Segment Open

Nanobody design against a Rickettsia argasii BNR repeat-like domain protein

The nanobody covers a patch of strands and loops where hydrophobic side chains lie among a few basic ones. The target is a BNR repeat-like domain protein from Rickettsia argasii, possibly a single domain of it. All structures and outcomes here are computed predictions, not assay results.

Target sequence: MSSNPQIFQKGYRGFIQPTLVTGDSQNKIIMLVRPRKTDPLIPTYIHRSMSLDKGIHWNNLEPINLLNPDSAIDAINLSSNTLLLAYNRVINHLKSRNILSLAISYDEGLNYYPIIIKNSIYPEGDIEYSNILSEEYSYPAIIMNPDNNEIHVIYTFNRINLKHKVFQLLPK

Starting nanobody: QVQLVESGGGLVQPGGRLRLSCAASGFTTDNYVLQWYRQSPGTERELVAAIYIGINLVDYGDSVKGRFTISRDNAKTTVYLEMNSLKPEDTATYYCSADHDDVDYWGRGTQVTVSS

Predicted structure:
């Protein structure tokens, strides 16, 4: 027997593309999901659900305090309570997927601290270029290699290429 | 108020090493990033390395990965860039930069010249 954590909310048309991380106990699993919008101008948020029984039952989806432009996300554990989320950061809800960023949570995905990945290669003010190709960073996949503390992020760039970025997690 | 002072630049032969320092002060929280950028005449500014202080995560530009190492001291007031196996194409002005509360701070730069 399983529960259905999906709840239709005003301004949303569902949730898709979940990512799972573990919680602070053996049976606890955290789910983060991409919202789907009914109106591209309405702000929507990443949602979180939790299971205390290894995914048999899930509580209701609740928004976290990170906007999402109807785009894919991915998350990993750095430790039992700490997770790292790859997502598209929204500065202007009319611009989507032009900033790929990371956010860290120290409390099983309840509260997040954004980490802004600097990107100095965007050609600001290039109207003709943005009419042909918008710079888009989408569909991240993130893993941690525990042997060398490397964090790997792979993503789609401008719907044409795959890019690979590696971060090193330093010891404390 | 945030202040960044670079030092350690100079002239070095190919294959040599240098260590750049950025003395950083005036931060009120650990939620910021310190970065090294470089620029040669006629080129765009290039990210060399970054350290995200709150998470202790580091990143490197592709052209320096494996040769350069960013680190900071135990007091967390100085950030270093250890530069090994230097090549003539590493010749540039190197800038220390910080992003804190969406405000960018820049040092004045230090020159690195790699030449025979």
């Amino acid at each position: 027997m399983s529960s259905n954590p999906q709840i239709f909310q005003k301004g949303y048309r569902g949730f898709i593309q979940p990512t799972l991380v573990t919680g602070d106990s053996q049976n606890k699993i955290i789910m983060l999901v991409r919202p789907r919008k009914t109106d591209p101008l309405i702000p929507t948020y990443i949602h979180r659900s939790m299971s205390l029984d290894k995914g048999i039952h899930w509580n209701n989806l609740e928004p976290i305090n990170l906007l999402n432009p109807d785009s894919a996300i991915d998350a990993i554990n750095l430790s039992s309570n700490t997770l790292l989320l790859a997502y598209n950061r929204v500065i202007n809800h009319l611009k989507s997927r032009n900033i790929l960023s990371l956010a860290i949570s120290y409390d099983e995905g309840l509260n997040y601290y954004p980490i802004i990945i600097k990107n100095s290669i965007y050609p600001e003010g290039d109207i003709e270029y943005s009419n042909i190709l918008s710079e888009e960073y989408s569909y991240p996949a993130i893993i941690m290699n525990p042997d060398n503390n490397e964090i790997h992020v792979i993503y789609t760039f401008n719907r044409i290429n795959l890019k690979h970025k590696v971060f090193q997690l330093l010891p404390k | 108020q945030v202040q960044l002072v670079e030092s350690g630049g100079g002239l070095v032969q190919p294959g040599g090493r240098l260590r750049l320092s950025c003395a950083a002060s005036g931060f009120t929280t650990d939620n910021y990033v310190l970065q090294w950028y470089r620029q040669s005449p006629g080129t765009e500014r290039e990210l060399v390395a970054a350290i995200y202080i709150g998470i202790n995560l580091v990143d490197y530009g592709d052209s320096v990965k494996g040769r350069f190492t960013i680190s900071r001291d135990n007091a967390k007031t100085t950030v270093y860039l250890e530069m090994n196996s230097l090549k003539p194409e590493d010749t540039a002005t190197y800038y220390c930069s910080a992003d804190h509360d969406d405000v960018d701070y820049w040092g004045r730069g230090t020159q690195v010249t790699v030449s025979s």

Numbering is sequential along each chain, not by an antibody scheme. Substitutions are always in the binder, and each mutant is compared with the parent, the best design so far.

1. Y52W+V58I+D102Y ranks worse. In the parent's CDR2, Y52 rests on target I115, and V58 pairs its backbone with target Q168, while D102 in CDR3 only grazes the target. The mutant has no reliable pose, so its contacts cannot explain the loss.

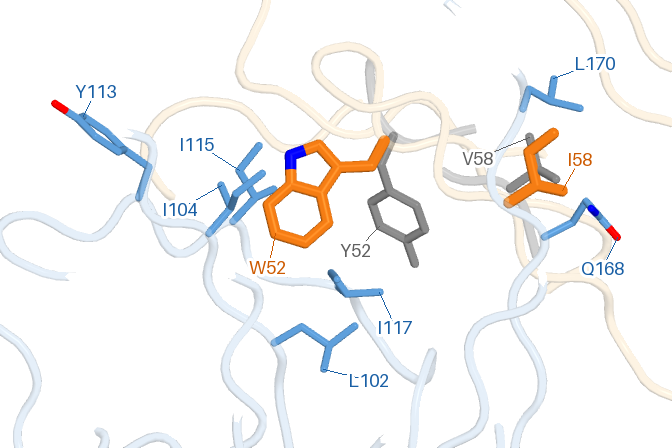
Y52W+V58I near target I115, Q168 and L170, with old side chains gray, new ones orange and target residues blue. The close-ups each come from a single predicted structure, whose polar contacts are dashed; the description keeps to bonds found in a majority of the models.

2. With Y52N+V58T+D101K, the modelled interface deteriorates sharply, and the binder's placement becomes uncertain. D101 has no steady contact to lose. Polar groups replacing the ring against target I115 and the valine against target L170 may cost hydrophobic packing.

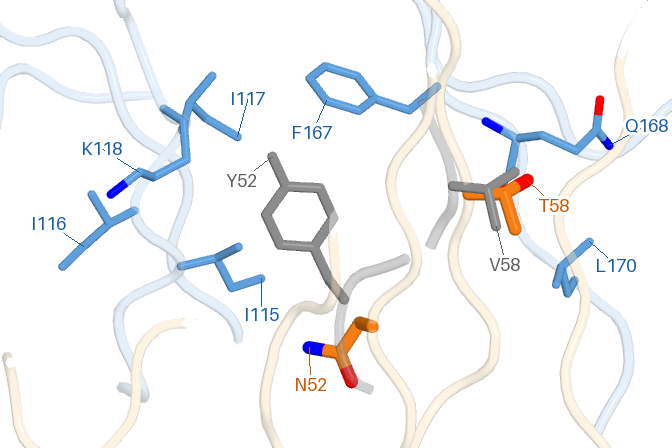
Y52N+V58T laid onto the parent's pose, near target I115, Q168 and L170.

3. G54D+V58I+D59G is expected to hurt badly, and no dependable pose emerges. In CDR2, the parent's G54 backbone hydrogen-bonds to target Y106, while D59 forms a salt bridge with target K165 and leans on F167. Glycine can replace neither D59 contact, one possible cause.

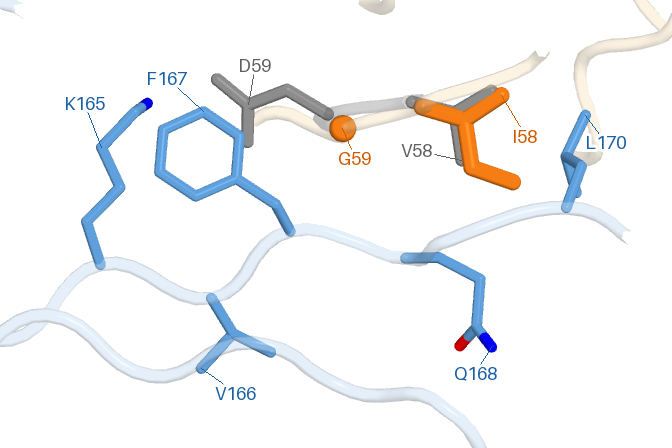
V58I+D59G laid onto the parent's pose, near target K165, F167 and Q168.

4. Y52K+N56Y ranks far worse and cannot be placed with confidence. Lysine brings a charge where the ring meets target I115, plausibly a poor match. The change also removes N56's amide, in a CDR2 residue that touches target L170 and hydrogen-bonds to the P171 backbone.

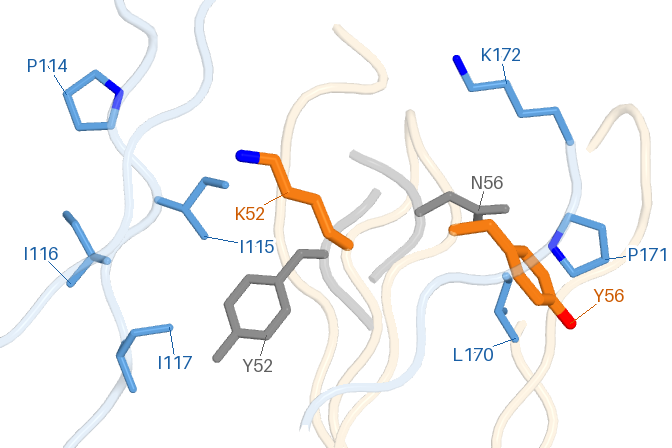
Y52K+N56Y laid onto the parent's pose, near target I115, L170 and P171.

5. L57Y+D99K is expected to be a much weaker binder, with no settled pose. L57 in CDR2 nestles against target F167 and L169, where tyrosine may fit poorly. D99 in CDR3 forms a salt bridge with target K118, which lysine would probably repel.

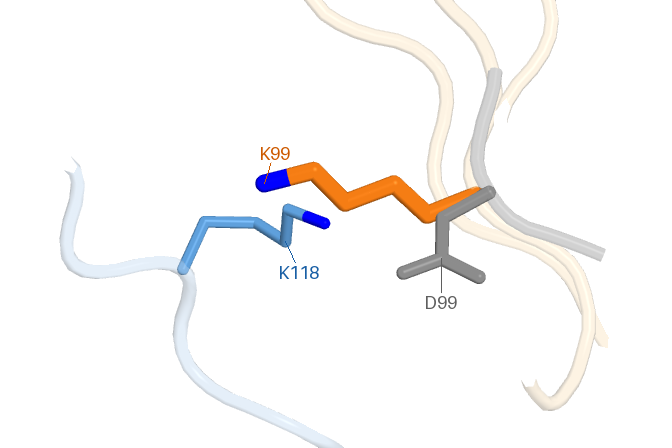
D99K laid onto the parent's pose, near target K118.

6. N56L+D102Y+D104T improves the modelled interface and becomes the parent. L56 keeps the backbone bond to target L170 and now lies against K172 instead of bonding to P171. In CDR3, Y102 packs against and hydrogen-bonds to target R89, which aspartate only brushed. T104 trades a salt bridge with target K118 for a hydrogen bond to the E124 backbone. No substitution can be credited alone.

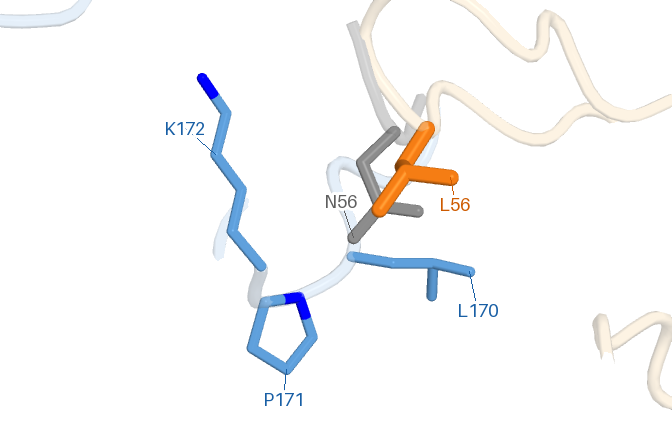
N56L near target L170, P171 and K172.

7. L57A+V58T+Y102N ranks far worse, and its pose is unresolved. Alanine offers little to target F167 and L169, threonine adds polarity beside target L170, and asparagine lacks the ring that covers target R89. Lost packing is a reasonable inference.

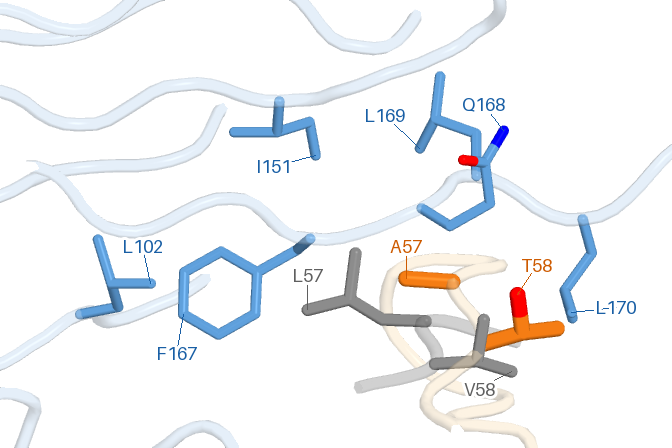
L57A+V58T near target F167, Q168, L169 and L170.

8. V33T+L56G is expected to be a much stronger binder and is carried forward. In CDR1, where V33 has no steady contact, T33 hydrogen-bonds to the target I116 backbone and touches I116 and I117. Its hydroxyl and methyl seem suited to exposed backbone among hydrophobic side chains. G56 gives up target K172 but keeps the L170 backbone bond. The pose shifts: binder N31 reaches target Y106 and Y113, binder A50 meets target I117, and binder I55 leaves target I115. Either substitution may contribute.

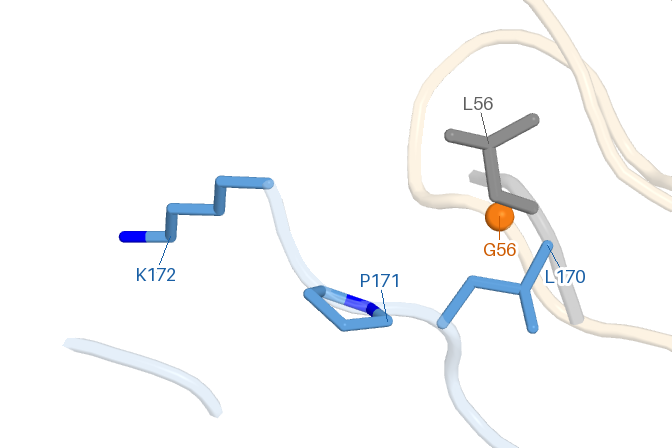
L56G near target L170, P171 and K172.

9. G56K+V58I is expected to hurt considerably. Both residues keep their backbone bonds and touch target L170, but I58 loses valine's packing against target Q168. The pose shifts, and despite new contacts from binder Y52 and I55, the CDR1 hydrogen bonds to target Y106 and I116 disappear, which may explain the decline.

Segment Closed

### INSTRUCTIONS TO FOLLOW
A word-for-word reproduction is needed of the lines above from the line containing "Y52W+V58I near target" through the line containing "Y52N+V58T laid onto", with both ends kept and no pictures.

### FINISHED EXERCISE
Y52W+V58I near target I115, Q168 and L170, with old side chains gray, new ones orange and target residues blue. The close-ups each come from a single predicted structure, whose polar contacts are dashed; the description keeps to bonds found in a majority of the models.

2. With Y52N+V58T+D101K, the modelled interface deteriorates sharply, and the binder's placement becomes uncertain. D101 has no steady contact to lose. Polar groups replacing the ring against target I115 and the valine against target L170 may cost hydrophobic packing.

Y52N+V58T laid onto the parent's pose, near target I115, Q168 and L170.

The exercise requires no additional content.